When a Twitter user unconnected to the lawsuit solicited ideas for an appropriate nickname for Huckabee, Uhlfelder, referencing the suit, suggested “beach thief.”
Huckabee responded by filing a Florida Bar complaint against Uhlfelder, citing Twitter harassment for critical posts and unflattering retweets. The complaint is pending. Uhlfelder shared the complaint on his Twitter account, and news outlets across the state reported on it.
As a result, Uhlfelder says his follower count increased from about 400 to more than 75,000. He has been steadily growing it ever since.
In addition to raising awareness, Uhlfelder is also using the Grim Reaper tour to raise funds for his Make My Day PAC, which he formed in response to his experience with Huckabee. The PAC benefits Democratic candidates running for federal office across the country who “are standing up to bullies,” he says.
Uhlfelder fully embraces the irony of the current situation—that the man who has spent the past several years advocating for public access to beaches is now campaigning for their closure.
“I want everyone to get back to using the beaches more than anyone, but this is a pandemic,” he says. “I think walking on the beach is good for you, but that’s not the issue.

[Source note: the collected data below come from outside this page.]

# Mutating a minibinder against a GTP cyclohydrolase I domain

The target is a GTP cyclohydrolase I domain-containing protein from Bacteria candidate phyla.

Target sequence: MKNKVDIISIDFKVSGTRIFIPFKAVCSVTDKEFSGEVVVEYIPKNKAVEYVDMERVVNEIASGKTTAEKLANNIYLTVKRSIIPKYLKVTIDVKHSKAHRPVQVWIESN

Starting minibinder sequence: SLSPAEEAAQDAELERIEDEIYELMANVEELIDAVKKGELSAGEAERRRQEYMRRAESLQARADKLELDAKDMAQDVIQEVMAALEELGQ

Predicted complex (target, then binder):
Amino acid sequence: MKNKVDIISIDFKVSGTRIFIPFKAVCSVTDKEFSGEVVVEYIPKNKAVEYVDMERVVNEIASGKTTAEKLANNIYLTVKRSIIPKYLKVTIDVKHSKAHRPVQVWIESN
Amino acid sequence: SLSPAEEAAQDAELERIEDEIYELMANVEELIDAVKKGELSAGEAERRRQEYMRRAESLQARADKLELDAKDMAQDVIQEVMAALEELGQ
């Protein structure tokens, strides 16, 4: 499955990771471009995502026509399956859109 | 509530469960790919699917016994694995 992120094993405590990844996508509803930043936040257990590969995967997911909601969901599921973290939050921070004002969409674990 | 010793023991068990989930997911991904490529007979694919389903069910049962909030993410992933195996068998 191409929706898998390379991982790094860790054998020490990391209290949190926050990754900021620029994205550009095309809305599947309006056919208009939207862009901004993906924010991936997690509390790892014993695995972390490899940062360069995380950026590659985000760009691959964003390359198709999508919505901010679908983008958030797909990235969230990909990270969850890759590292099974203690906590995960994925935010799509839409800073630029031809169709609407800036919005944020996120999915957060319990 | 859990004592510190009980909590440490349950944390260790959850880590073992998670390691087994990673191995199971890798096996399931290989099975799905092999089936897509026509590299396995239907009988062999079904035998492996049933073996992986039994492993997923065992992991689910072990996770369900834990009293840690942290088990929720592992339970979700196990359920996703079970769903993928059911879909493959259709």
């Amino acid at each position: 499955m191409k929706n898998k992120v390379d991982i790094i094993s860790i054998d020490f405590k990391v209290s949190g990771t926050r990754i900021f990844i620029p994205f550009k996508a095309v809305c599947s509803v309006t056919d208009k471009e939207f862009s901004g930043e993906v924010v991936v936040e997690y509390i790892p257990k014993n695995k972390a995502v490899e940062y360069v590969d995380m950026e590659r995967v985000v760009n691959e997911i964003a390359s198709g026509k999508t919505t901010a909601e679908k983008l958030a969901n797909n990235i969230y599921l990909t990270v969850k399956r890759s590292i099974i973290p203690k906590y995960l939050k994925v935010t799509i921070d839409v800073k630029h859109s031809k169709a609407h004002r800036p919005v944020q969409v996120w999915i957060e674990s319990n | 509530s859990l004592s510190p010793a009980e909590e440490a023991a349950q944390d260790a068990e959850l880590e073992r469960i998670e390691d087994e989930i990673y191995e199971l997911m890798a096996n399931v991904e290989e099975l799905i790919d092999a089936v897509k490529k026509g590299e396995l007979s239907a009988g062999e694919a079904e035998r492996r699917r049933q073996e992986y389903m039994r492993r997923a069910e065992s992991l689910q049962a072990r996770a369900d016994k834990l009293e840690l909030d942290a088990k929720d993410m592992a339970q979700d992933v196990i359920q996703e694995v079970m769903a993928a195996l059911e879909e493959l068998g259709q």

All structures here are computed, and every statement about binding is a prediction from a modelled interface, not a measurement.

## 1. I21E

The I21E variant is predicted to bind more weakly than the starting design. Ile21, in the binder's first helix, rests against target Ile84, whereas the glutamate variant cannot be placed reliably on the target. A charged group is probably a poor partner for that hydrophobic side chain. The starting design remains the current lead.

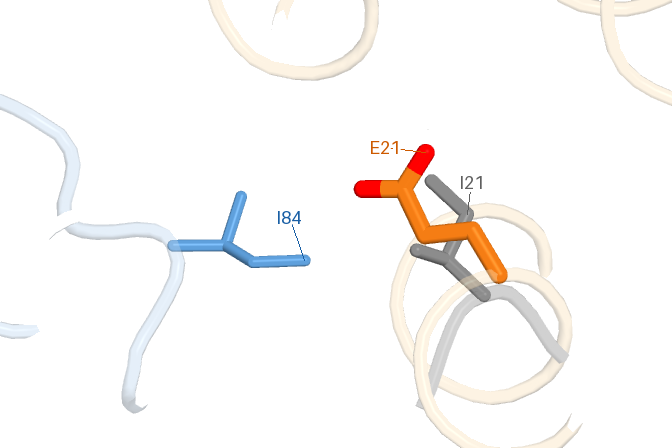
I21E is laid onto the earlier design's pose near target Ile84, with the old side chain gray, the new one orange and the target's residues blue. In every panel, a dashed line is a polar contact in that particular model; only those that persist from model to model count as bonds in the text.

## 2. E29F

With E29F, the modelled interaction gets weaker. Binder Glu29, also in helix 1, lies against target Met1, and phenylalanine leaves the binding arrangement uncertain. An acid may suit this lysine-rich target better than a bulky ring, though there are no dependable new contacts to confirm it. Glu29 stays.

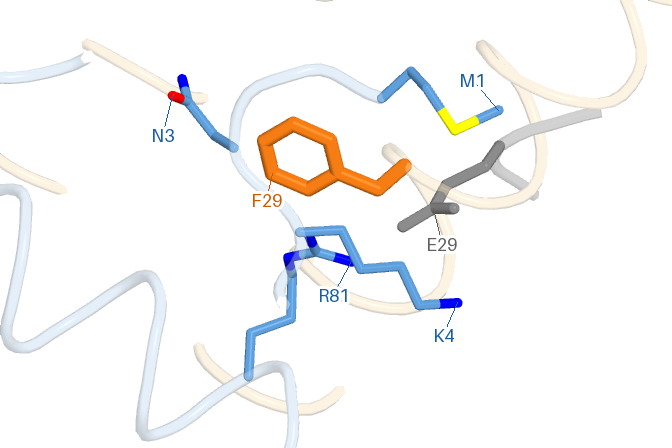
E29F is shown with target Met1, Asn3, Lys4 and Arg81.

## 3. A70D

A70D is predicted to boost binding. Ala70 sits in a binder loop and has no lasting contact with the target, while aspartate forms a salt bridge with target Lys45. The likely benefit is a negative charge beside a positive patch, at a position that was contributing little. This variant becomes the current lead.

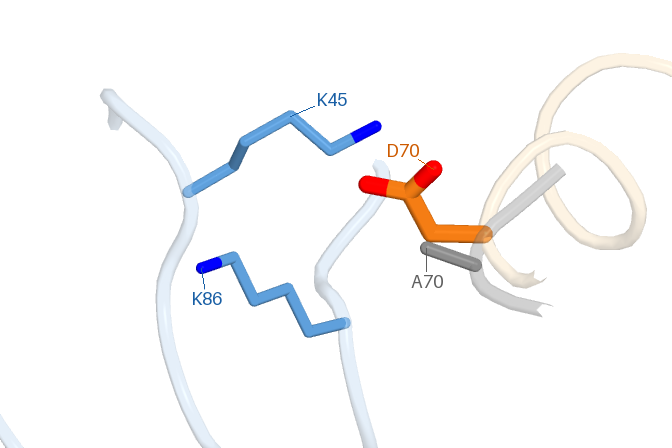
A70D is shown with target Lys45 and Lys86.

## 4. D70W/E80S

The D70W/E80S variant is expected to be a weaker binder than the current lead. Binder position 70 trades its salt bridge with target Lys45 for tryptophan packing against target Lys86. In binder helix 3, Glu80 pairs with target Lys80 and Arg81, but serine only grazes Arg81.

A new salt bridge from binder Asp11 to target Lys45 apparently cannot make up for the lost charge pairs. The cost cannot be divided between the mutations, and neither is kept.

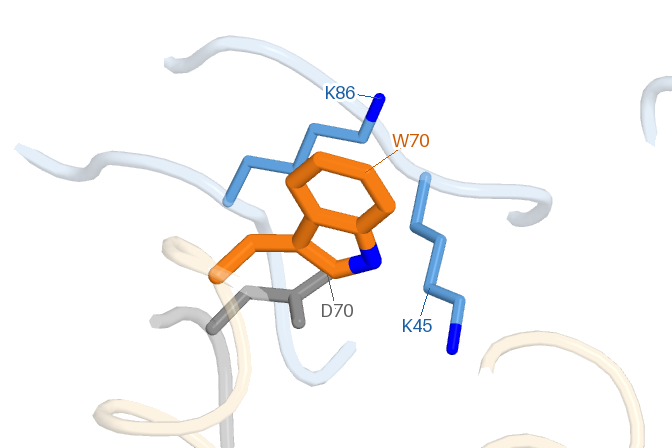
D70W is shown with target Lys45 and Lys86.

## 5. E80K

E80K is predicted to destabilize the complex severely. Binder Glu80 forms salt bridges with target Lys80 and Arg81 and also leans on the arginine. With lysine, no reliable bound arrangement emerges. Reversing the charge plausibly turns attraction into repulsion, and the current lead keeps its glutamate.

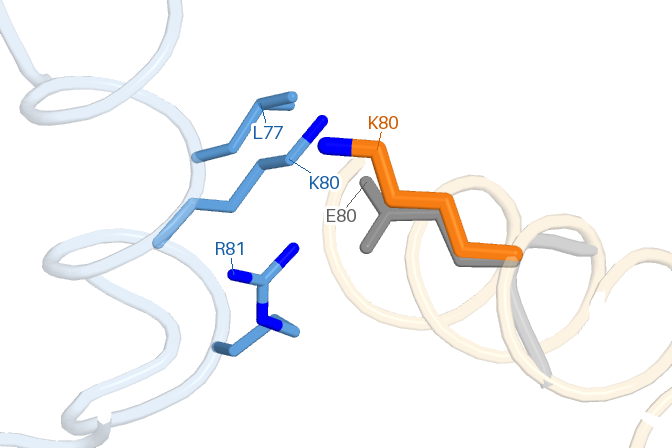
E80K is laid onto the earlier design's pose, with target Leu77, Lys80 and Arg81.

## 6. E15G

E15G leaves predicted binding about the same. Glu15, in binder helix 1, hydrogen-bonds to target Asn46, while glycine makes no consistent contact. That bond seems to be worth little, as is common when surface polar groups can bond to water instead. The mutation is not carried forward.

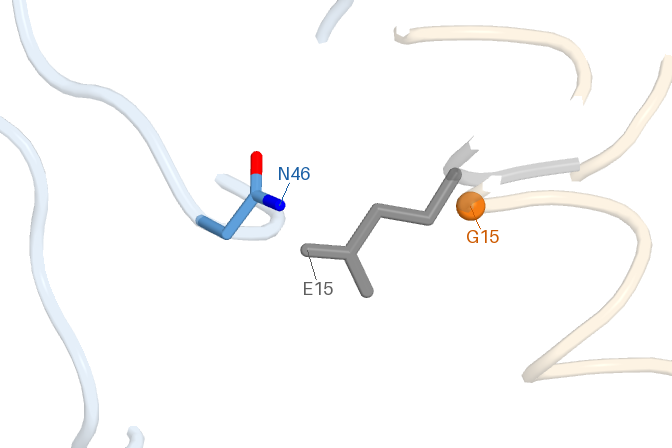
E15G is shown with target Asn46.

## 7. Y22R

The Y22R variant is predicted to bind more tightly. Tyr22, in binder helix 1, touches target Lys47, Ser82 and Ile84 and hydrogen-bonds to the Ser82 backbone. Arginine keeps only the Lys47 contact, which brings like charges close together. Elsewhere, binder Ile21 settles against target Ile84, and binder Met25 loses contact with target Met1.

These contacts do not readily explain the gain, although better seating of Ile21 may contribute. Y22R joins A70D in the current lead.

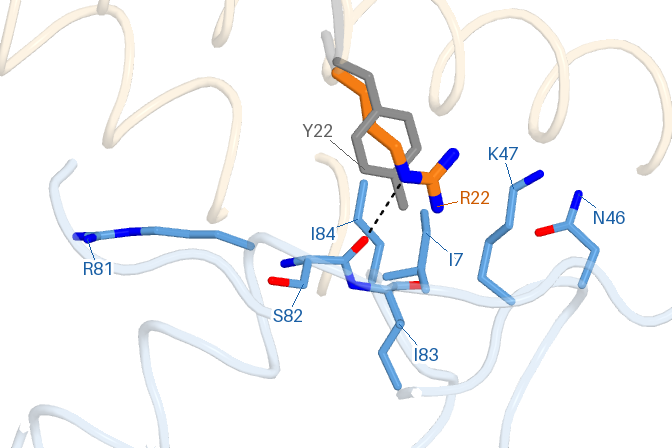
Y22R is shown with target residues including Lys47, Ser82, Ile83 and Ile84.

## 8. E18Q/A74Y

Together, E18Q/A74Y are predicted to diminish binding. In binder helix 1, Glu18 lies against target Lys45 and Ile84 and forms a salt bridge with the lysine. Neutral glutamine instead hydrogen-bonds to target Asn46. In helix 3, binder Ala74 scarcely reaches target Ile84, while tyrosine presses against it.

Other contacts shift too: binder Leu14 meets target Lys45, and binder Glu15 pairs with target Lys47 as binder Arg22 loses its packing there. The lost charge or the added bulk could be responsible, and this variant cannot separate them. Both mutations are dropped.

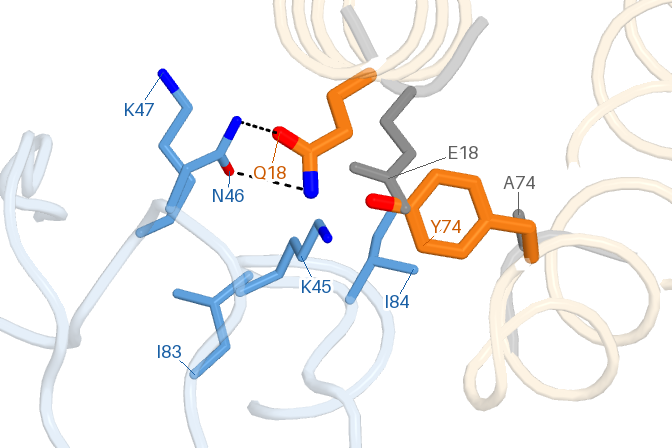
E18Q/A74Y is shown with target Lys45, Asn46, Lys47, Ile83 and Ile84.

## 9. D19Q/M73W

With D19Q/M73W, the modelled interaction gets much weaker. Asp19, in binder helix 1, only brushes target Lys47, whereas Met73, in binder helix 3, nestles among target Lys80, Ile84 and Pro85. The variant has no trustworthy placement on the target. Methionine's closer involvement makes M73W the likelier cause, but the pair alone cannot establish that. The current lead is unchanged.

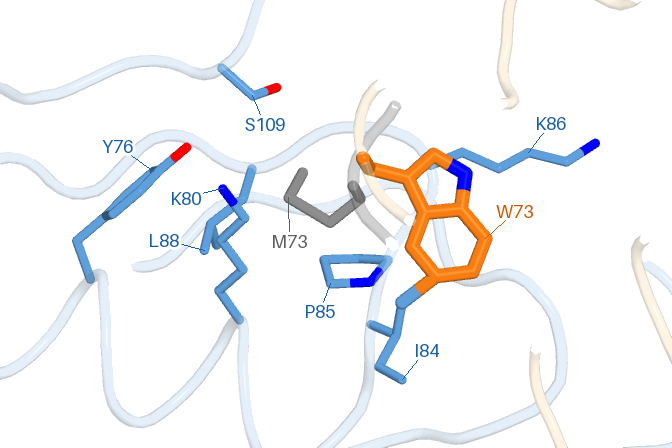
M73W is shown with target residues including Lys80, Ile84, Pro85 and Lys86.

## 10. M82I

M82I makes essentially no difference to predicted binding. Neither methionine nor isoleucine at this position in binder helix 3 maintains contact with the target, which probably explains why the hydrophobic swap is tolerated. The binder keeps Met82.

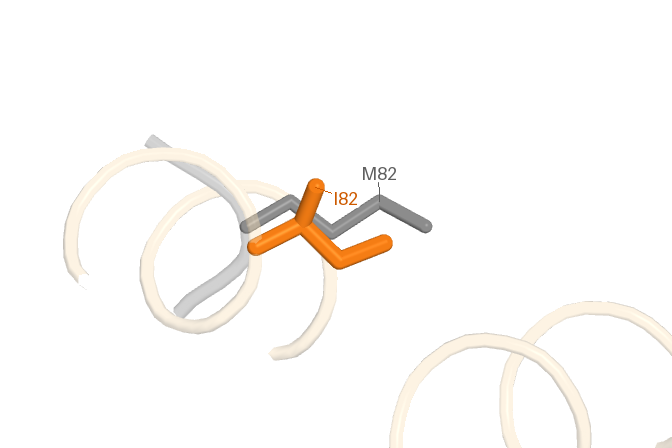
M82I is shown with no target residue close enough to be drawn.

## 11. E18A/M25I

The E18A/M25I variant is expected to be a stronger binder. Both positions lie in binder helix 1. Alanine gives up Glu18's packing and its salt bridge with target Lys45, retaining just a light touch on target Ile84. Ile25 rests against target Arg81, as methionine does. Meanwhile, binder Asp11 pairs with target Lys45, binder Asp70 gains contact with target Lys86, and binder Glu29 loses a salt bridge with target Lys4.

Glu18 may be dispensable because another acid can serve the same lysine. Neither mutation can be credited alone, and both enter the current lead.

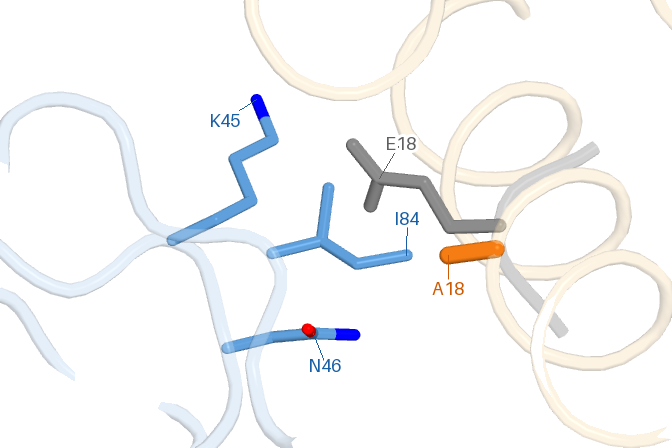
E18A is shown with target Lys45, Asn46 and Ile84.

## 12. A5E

Our county has 60,000 people and limited health care, and when millions of people flood in here from Texas, New York, Louisiana, it’s just not safe. I am trying to protect the beaches and people’s health.”
From the beaches and beyond, Uhlfelder thinks it’s part of his responsibility as a lawyer to use his license to fight for social justice. It’s something that he has done throughout his career—from volunteer work for the NAACP to his multiyear effort to bring down the Confederate flag from the Walton County Courthouse.
He hopes that his actions will inspire others to join his efforts or to stand up in their own communities.
“If all you care about is billable hours and about not upsetting people, you’ll just be automated at some point—you have to have compassion and drive, and I don’t see as much of that as I’d like,” he says.
Uhlfelder also has a message for law students and young lawyers: “You can be financially successful in business and also take on causes; I am living proof of it,” he says.
But Uhlfelder acknowledges that his advocacy has not been without risk. Along with the outpouring of support that he’s enjoyed during his Grim Reaper tour, he’s also endured plenty of criticism, including verbal harassment, threatening emails and phone calls.
But the Grim Reaper tour will continue, he says.
“I am a trial lawyer,” he says. “I am used to being ready for battle.”